Hello, my friend… so glad you're with me today. This is By God's Call — day 252, A Peace That Guards.

Let me proclaim today's Word. It comes from Philippians, chapter four, verse seven — and it has arrived for you at this exact moment:

"And the peace of God, which surpasses all understanding, will guard your hearts and your minds in Christ Jesus."

Hear that word: surpasses. Paul didn't choose it carelessly. He is saying that God's peace goes beyond anything your mind can calculate, beyond anything you could ever earn, beyond every analysis you've run on your situation. You don't reason your way to this peace. You don't muscle your way there by sheer willpower. It isn't a conclusion you arrive at — it is a gift. And gifts aren't earned. They're received.

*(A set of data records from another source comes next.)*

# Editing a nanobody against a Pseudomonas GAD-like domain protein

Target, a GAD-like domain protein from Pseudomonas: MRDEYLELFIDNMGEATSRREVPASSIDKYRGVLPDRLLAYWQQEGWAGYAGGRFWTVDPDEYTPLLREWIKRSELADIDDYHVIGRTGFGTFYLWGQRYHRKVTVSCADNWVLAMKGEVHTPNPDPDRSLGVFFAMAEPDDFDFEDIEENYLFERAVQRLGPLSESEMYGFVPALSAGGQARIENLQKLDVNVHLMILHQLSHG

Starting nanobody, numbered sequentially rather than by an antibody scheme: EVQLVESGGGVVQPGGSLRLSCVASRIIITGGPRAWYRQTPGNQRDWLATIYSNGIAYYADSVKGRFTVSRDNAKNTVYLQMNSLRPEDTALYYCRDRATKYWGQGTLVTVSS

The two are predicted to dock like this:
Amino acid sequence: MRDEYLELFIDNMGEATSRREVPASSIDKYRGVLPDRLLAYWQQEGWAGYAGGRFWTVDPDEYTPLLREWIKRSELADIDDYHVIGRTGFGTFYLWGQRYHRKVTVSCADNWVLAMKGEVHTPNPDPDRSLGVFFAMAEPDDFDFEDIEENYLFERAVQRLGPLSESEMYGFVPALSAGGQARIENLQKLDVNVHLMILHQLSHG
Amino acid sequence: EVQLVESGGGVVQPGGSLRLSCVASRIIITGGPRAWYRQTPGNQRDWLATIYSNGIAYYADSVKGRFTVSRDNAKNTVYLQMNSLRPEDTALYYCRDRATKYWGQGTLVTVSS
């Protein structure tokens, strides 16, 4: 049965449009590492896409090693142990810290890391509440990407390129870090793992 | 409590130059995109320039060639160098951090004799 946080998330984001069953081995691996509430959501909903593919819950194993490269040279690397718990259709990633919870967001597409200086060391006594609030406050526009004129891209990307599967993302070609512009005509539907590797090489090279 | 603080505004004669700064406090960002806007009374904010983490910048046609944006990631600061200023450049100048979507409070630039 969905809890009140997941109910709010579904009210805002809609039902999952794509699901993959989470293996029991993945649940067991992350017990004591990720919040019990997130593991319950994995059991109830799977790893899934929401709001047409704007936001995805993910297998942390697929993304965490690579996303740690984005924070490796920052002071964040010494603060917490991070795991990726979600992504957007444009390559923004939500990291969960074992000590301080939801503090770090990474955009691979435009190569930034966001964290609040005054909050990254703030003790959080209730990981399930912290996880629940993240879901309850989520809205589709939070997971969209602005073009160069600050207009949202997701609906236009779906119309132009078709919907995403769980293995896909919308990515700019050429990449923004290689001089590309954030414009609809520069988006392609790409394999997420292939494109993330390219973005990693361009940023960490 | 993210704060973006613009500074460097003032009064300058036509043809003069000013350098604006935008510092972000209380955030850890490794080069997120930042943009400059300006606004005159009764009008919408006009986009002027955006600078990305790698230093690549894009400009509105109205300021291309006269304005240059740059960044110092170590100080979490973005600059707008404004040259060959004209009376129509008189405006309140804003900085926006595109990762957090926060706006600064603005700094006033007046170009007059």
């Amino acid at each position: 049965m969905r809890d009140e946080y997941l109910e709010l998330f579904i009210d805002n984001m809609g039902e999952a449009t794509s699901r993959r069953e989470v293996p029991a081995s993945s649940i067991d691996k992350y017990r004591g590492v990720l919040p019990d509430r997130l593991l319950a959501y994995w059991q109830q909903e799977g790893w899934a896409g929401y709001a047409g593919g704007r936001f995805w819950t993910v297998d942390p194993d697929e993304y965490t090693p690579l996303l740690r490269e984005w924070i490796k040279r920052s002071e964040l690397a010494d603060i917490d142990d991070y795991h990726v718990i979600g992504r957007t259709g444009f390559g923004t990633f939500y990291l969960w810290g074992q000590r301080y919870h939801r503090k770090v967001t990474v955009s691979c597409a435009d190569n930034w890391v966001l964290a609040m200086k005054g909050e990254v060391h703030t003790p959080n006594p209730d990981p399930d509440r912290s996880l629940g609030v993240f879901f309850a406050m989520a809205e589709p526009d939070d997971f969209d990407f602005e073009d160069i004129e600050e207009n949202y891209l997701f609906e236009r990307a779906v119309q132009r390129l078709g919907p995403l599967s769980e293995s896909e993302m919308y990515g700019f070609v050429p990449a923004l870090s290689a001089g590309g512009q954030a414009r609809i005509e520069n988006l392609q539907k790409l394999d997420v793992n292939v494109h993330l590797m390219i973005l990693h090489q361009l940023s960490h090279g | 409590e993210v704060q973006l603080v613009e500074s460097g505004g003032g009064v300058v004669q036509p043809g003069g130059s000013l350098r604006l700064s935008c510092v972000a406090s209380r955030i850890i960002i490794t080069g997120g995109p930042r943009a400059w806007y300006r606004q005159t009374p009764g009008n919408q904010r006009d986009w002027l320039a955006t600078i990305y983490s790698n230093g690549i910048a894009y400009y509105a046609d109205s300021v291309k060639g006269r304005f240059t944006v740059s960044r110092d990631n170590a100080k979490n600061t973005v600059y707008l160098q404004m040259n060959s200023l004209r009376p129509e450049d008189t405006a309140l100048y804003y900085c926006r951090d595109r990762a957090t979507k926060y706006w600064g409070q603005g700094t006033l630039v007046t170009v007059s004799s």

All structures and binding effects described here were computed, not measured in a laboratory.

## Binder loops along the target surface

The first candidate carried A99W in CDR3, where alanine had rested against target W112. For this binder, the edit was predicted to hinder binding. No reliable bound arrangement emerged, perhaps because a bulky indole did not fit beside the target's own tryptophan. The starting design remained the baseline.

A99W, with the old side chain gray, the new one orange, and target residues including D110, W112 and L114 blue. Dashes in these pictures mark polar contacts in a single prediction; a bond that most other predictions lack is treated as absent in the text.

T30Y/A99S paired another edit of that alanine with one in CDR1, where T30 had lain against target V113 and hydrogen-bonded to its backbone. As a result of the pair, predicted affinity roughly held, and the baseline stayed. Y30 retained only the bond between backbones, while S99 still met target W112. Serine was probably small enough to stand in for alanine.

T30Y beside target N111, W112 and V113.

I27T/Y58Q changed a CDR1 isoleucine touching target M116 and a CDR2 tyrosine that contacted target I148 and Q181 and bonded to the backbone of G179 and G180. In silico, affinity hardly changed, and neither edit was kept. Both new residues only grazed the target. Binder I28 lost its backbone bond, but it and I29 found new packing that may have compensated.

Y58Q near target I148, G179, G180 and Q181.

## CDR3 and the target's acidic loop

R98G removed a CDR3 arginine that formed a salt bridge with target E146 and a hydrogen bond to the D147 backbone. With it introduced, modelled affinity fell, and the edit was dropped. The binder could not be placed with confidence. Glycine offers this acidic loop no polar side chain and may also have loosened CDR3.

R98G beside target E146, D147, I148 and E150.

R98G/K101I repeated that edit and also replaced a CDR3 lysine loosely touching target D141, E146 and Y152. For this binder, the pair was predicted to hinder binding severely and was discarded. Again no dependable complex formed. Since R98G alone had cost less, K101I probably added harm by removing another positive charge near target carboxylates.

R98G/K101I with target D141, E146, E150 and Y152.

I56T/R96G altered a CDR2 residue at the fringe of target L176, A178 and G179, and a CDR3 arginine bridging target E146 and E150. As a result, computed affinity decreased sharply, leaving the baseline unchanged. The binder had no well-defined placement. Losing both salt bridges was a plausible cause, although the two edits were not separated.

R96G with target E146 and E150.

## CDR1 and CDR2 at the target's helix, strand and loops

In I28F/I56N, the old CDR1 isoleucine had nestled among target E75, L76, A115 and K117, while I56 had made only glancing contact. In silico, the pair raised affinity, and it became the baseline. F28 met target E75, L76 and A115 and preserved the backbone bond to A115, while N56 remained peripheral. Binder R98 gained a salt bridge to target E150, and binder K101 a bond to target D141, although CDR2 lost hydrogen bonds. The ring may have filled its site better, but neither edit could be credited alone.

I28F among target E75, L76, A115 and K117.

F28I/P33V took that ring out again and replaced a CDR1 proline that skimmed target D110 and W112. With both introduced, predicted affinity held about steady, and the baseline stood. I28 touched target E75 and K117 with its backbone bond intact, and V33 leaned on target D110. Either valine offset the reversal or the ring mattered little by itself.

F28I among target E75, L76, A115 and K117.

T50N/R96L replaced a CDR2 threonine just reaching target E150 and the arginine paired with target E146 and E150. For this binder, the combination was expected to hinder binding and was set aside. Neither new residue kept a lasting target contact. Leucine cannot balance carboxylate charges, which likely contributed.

I need you to understand what Paul is promising here, because so many of us confuse peace with resolution. We think: "when this problem is sorted out, then I'll have peace." But Paul wrote this letter from inside a prison. He isn't sitting somewhere comfortable. He is in chains. And still he writes about a peace that surpasses understanding — because it doesn't wait for your circumstances to be straightened out before it shows up. It exists in the middle of the mess. It exists right where you are standing right now.

And God knows we are whole people. It isn't only the mind that suffers — it's the heart too. The mind that loops and races at three in the morning, and the heart that aches without knowing how to name the reason. God knows both of them. And so the promise covers both — heart and mind — no part of you is left outside its reach.

But pay attention to where this peace lives: in Christ Jesus. It doesn't drift in from some vague spiritual place. It has an address. It is the peace of the Son of God — the One who descended into the deepest point of human anguish, who walked through the cross, who came out the other side risen — and who now dwells in everyone who trusts Him. This peace has a history. It was won. And it is being offered to you.

Now let me open the word "guard," because it carries more weight than it first appears. In the original Greek, the verb Paul uses is a military term. A sentinel. A soldier posted at the gate. God's peace doesn't wander into your life passively, without intention. It takes up position. It places itself between you and the panic. It keeps anxiety from overrunning what is sacred inside of you. But — and here is the point — a sentinel can only guard what is inside the gate. The door has to be opened.

And that is today's call.

Before breakfast this morning — right now, if you can — take a piece of paper or pick up your phone. Write down one worry that is occupying your mind. Just one. And pray out loud — not in your head, out loud: "Lord, I place this in Your hands — guard my heart today." Then let it go. Don't reach back for it five minutes later. Let the sentinel take the post.

Stay close to God. Pray — then act. I'll see you tomorrow, my friend.